Прадед киллера был шаманом. Да и дед собирался гоняться за душами, унаследовав все положенные цацки, бубны, шкурки-фигурки и бубенчики. Всё изменила революция. В конце 1920-ых по Бурятии покатилось «расшаманивание», а так же преследование «лам и ламствующих лиц».
До прихода большевиков, прежде чем доверить шаману провожать души и, если надо, ловить и возвращать их обратно, сначала проверяли. Рубили во льду реки несколько крупных лунок. Голый шаман, выпив стакан водки, нырял в одну из них, плыл подо льдом, выныривал, снова бросался в прорубь, полз по льду с той стороны, снова выпрыгивал наружу и так, пока, весь ободранный льдом, не пройдет «полосу» до конца. Стоял на углях без ожогов. Останавливал взглядом и поворачивал прочь любого зверя. Предсказывал погоду по птицам. Прадед киллера неплохо справлялся с подобными фокусами, такая сверхъестественность, однако, не уберегла от советской власти. К идее собственного расстрела местный «распространитель реакционного мировоззрения» отнесся с пониманием и без эмоций. Сторожа, из первых забайкальских комсомольцев, не выдержали чего-то и ночью отпустили его на все четыре. Шаман собрал колокольчики, ожерелья с царскими монетами, ритуальные наперстки, костяных и деревянных кукол, похоронил все это неизвестно где в лесу и утром сам явился к чекистам, не желая подставлять сородичей. Больше сородичи его не видели.

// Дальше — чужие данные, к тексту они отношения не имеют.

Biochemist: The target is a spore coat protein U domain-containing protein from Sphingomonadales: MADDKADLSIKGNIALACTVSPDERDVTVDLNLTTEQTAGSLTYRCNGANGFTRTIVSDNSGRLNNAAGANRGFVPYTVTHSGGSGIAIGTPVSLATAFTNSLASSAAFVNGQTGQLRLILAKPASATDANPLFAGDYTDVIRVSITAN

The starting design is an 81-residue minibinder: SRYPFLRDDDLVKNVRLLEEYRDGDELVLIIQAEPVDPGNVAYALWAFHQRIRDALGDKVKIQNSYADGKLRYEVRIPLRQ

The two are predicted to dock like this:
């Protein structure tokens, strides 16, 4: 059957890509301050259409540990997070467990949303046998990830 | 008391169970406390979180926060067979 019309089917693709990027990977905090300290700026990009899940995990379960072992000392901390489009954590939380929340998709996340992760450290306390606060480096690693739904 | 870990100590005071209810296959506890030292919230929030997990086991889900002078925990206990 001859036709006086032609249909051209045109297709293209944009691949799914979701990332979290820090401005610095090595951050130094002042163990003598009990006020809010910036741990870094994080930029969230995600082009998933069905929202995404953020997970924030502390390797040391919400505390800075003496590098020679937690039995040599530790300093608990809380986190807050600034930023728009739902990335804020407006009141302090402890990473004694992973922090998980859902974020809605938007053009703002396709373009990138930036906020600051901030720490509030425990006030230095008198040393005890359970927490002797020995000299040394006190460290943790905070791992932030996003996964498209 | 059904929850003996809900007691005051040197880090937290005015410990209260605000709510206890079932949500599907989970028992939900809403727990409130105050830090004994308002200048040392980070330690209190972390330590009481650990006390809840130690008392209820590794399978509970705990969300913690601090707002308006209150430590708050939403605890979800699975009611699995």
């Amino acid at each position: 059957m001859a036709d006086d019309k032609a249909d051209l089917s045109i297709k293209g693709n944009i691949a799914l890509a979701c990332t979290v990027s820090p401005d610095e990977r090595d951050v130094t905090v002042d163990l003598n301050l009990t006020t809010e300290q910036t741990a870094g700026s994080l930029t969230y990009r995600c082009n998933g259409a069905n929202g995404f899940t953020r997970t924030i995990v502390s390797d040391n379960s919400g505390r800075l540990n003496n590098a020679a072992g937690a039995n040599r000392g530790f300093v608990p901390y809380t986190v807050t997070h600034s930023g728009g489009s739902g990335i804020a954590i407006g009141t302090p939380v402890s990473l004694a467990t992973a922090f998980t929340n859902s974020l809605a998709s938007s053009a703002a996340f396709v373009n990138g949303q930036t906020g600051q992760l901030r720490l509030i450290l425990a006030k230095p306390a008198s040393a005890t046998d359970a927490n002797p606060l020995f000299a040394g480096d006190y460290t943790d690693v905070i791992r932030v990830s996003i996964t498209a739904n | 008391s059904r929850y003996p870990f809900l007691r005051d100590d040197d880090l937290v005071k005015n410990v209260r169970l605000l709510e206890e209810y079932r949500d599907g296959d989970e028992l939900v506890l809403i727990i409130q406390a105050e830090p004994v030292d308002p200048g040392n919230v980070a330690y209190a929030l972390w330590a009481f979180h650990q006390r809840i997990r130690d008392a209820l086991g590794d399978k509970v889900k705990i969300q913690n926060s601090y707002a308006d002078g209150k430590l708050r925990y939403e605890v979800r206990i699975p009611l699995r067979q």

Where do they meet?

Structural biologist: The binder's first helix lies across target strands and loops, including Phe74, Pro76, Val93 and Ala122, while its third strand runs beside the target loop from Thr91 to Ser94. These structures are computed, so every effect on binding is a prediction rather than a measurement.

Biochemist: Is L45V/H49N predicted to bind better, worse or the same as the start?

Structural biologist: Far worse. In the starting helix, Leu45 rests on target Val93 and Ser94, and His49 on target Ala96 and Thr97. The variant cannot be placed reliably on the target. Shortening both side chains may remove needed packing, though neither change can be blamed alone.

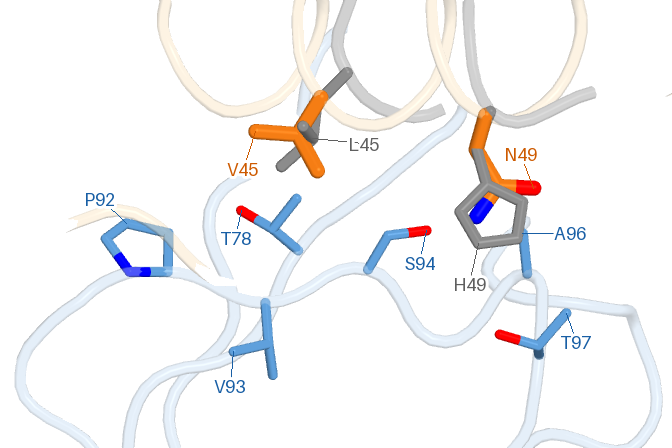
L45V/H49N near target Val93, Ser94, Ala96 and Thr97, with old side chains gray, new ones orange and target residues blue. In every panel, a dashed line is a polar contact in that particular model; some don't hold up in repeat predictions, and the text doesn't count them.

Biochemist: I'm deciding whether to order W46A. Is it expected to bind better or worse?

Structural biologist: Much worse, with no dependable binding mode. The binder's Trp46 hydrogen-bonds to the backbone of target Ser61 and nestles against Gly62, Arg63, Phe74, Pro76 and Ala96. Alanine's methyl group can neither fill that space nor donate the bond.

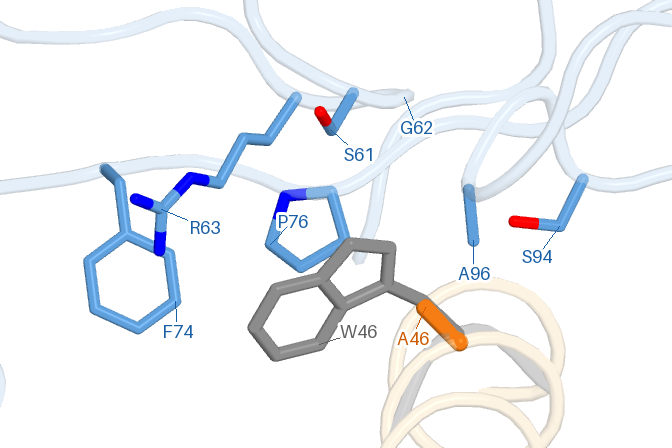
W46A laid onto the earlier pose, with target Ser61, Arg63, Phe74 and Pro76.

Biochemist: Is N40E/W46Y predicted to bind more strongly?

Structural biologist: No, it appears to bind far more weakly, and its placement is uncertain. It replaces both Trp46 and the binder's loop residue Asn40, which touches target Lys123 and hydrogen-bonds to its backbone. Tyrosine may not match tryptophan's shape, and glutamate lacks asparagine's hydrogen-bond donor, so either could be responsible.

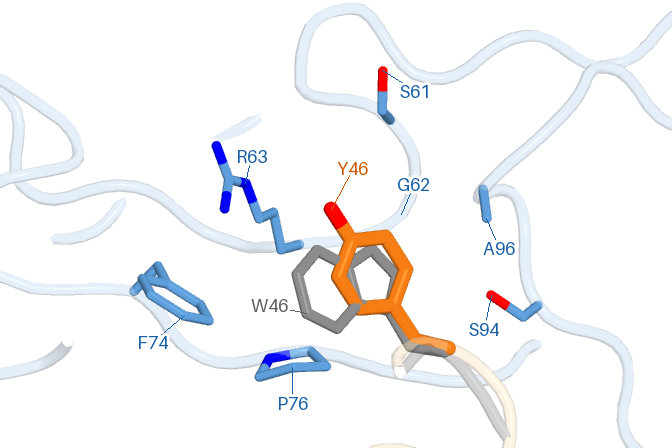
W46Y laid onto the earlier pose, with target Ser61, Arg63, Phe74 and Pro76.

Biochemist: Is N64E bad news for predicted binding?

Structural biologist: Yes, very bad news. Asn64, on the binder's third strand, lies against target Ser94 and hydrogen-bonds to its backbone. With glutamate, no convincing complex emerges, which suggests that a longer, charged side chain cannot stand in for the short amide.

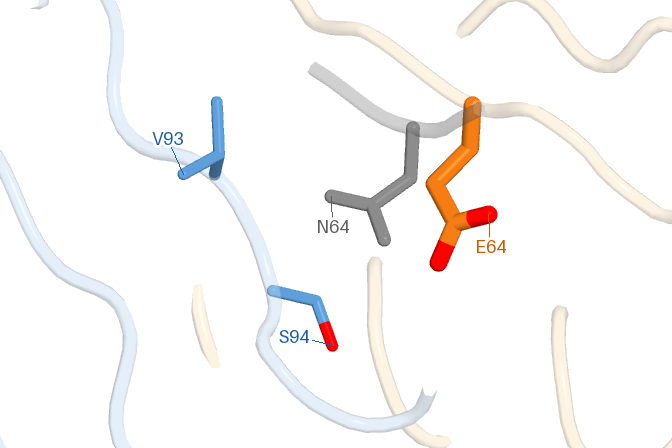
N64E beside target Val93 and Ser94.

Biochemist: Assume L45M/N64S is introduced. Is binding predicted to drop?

Так дед киллера не стал искать и провожать души. И никогда об этом не жалел. Считалось, что последний шаман сдал свои полномочия тому, кто раскопает в тайге его клад или кому-то из своих будущих потомков. Зато дед вскоре стал первым председателем колхоза. Их «подозрительная» семья продолжала оставаться самой уважаемой и буряты проголосовали единогласно. Отец киллера учился в Улан-Уде, потом женился на русской, перебрался в Москву, где получил второе высшее в университете. Для него все эти истории с камланиями и таежным трансом при луне были не более чем далеким историческим недоразумением и семейной легендой.